Comparing the simulated evolution process with actual genomes of 19 existing species showed that the process works, yielding 98 percent agreement. Additional genome sequencing will be needed to do a complete reconstruction of the ancestral mammalian genome.

Finding Rapidly-Evolving Genes

Computational analysis comparing the genomes of humans, chimpanzees, and other vertebrates have led UCSC researchers to identify elements of the human genome that have undergone accelerated evolutionary changes from one species to the next.

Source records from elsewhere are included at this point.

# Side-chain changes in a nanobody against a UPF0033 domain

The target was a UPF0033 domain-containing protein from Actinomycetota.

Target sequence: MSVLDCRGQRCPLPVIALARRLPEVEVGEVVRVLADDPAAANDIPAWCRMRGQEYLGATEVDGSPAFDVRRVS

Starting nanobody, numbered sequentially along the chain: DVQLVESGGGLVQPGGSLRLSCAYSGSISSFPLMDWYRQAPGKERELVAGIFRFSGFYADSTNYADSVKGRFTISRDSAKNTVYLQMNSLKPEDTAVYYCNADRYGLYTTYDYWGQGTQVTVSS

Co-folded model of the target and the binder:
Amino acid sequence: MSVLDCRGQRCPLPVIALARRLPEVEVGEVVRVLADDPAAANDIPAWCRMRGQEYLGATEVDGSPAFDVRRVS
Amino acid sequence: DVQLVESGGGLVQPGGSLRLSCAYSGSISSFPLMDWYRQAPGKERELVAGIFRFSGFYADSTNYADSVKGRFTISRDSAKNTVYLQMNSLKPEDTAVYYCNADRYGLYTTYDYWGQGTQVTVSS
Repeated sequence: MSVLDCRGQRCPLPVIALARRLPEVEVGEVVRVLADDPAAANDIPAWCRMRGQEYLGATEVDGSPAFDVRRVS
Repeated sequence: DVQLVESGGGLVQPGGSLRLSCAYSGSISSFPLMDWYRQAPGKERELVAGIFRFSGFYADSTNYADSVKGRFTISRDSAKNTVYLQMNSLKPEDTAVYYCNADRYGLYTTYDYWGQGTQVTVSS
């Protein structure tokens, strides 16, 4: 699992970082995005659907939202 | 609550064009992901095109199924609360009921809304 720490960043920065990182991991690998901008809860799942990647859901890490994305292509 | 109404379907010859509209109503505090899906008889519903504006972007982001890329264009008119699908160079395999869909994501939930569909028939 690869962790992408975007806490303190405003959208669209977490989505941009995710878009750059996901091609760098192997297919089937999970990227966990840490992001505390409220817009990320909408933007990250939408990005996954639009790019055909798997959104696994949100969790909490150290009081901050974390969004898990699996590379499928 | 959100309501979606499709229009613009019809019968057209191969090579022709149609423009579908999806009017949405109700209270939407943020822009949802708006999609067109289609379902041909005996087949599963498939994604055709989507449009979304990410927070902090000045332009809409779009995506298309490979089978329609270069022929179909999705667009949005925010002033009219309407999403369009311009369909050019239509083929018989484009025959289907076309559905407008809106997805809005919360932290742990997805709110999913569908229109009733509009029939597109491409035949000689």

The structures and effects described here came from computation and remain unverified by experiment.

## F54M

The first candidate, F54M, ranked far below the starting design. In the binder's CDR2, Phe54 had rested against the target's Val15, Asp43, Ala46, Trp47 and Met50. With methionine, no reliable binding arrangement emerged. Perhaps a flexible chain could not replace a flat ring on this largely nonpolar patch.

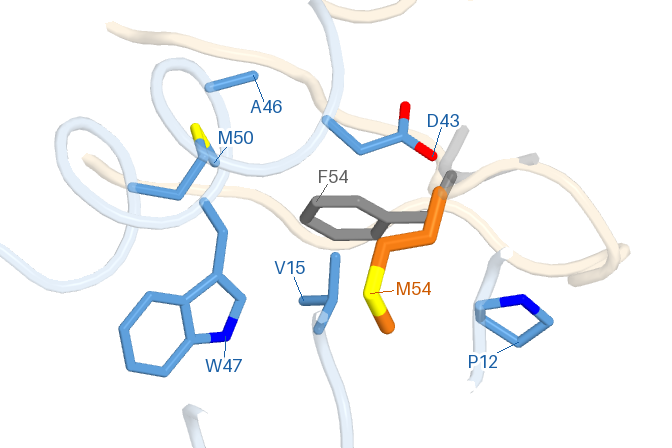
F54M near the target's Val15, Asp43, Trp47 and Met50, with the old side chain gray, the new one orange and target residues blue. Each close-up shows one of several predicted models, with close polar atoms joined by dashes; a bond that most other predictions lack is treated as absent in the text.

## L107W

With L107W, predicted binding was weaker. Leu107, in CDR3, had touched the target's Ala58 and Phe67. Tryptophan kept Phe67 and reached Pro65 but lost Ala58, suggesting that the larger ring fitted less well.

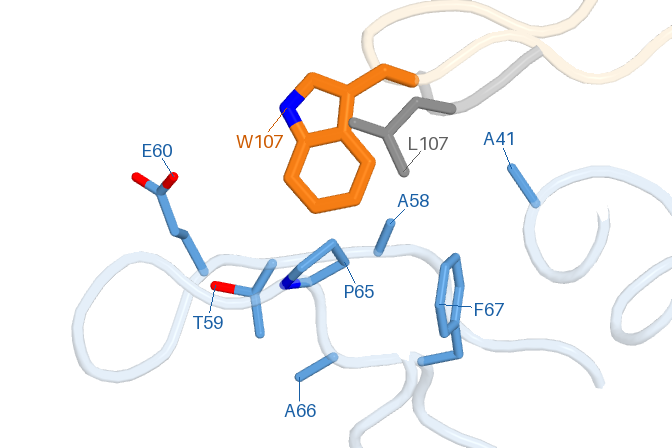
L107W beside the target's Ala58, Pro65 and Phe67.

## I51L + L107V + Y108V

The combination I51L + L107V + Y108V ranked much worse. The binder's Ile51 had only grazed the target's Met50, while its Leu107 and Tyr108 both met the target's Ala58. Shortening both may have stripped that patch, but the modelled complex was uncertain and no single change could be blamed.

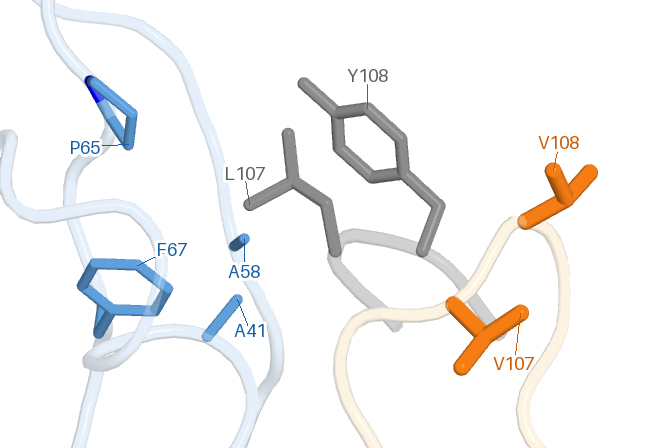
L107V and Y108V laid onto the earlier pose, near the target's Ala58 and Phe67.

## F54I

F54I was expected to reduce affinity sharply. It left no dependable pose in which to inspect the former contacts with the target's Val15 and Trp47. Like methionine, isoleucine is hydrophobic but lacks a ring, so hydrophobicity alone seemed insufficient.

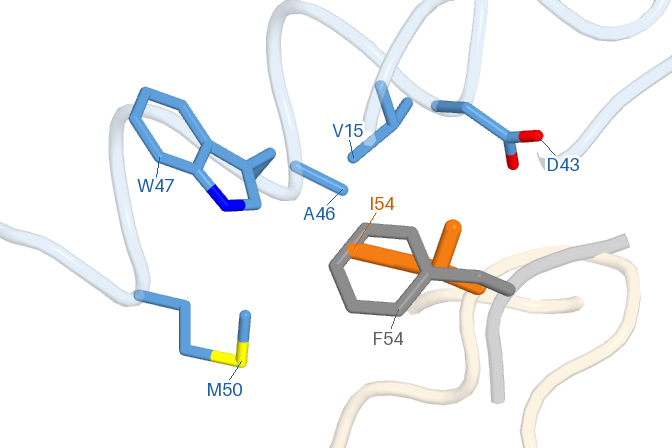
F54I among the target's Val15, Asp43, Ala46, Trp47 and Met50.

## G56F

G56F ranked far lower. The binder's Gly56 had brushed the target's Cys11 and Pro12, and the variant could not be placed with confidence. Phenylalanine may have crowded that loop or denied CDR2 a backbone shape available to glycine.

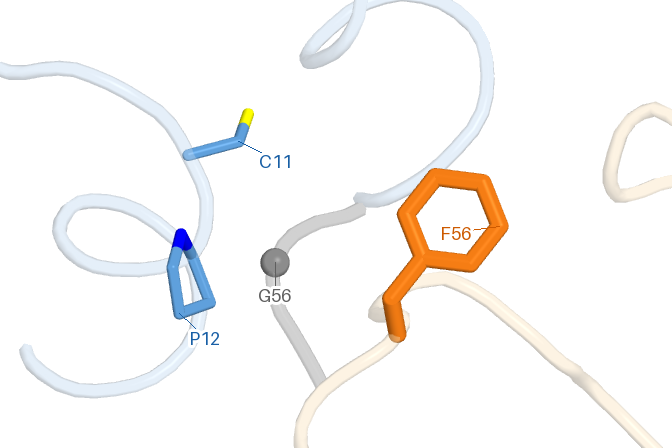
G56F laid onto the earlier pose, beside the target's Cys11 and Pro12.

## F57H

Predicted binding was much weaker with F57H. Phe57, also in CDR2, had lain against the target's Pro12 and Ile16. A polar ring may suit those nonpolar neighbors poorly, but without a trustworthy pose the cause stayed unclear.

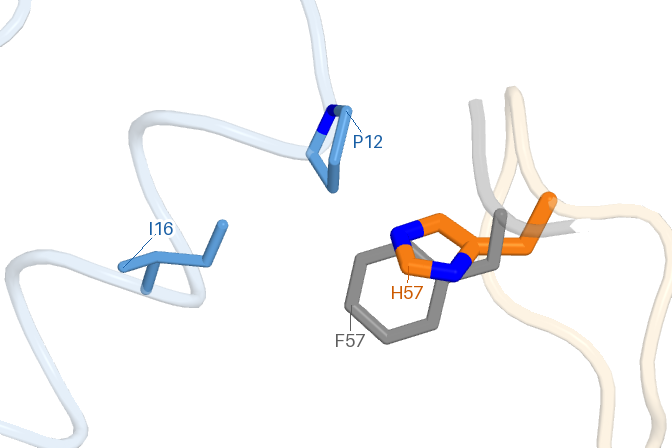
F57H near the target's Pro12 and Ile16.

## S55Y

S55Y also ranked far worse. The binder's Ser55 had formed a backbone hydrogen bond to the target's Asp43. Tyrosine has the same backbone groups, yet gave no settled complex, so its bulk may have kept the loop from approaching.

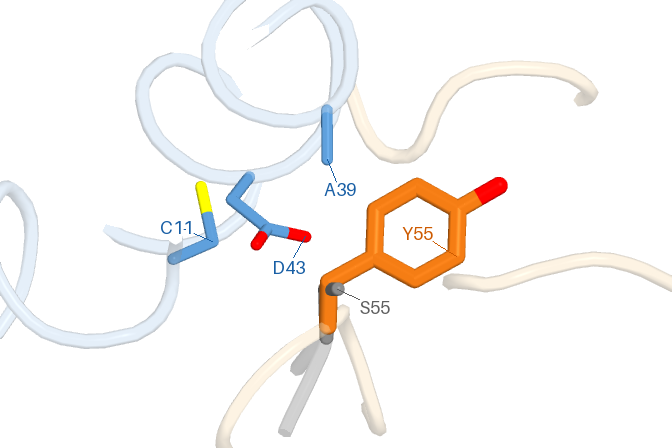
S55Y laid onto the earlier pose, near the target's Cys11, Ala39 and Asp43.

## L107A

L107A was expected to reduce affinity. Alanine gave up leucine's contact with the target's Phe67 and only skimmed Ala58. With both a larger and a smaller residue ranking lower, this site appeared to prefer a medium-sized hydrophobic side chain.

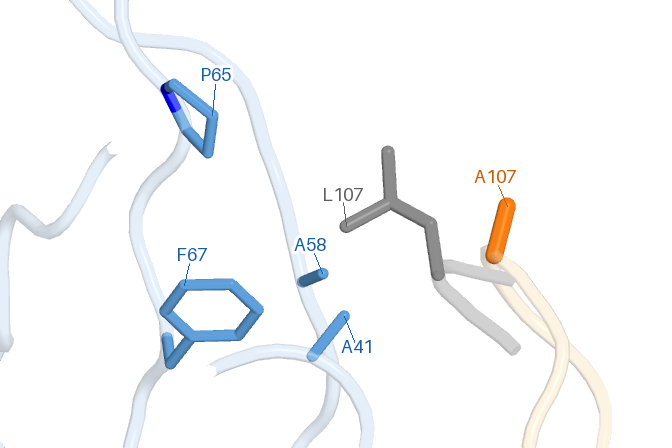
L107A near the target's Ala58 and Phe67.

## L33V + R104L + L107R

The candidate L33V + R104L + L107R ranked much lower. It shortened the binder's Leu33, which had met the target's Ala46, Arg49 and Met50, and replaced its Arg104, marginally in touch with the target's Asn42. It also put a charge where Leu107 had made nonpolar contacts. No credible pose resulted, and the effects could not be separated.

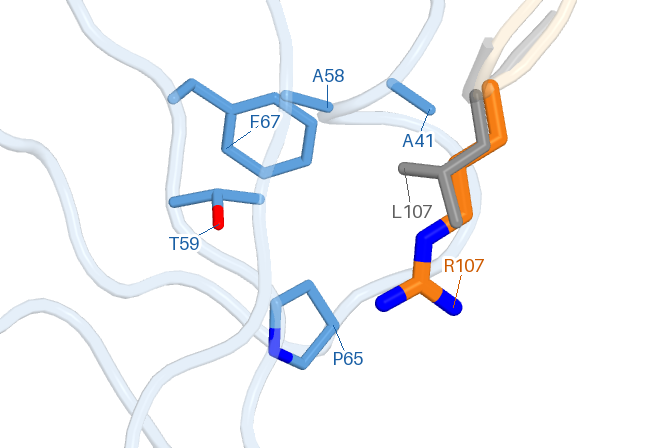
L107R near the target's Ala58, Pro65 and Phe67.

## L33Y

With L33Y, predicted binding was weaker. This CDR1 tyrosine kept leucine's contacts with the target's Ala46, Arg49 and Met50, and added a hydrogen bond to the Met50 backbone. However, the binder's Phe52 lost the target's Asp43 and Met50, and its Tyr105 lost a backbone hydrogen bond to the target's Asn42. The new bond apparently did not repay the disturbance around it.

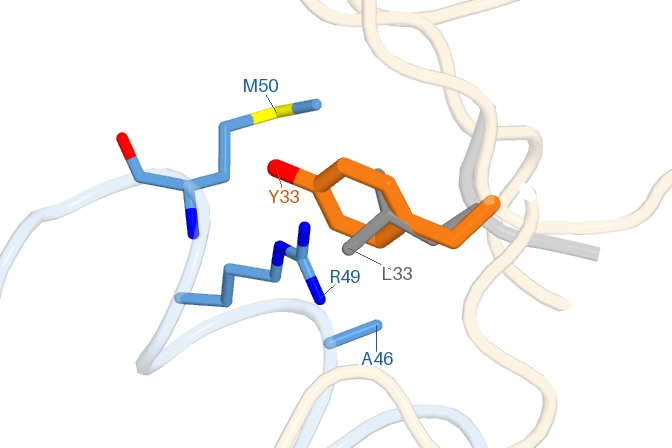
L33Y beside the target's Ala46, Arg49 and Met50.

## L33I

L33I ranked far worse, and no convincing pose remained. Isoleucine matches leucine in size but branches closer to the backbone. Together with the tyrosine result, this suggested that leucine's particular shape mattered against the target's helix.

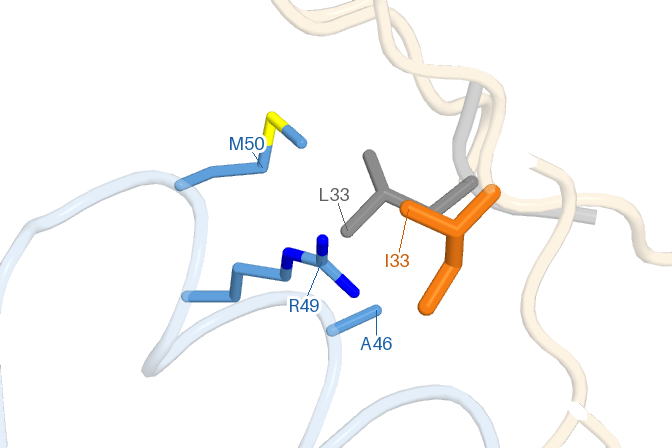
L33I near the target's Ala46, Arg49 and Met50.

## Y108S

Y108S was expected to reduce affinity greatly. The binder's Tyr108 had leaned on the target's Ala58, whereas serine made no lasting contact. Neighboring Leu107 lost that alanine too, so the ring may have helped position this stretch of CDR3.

Through this process, they uncovered a gene that has undergone accelerated evolutionary change in humans and is active during a critical stage in brain development (6). Although researchers have yet to determine the precise function of the gene, the evidence suggests that it may play a role in the development of the cerebral cortex and may even help explain the dramatic expansion of this part of the brain during human evolution.

References Cited

1. Wildman DE, Uddin M, Liu G, Grossman LI, Goodman M. Implications of natural selection in shaping 99.4% nonsynonymous DNA identity between humans and chimpanzees: enlarging genus Homo. Proc Natl Acad Sci U S A. 2003 Jun 10;100(12):7181-8.

2. Mouse Genome Sequencing Consortium. Initial sequencing and comparative analysis of the mouse genome. Nature. 2002 Dec 5; 420(6915):520-62.

3. Rat Genome Sequencing Project Consortium. Genome sequence of the Brown Norway rat yields insights into mammalian evolution. Nature. 2004 April 1; 428:493-521.

4. Bejerano G, Pheasant M, Makunin I, Stephen S, Kent WJ, Mattick JS, Haussler D. Ultraconserved Elements in the Human Genome. Science, 2004 May 28; 304(5675):1321-1325, 28 May 2004. First published online 6 May 2004. Science Express

5. Blanchette M, Green ED, Miller W, Haussler D. Reconstructing large regions of an ancestral mammalian genome in silico. Genome Res. 2004 Dec;14(12):2412-23.

6. Pollard KS, Salama SR, Lambert N, Lambot MA, Coppens S, Pedersen JS, Katzman S, King B, Onodera C, Siepel A, Kern AD, Dehay C, Igel H, Ares M Jr, Vanderhaeghen P, Haussler D. An RNA gene expressed during cortical development evolved rapidly in humans. Nature. 2006 Sep 14;443(7108):167-72. Epub 2006 Aug 16.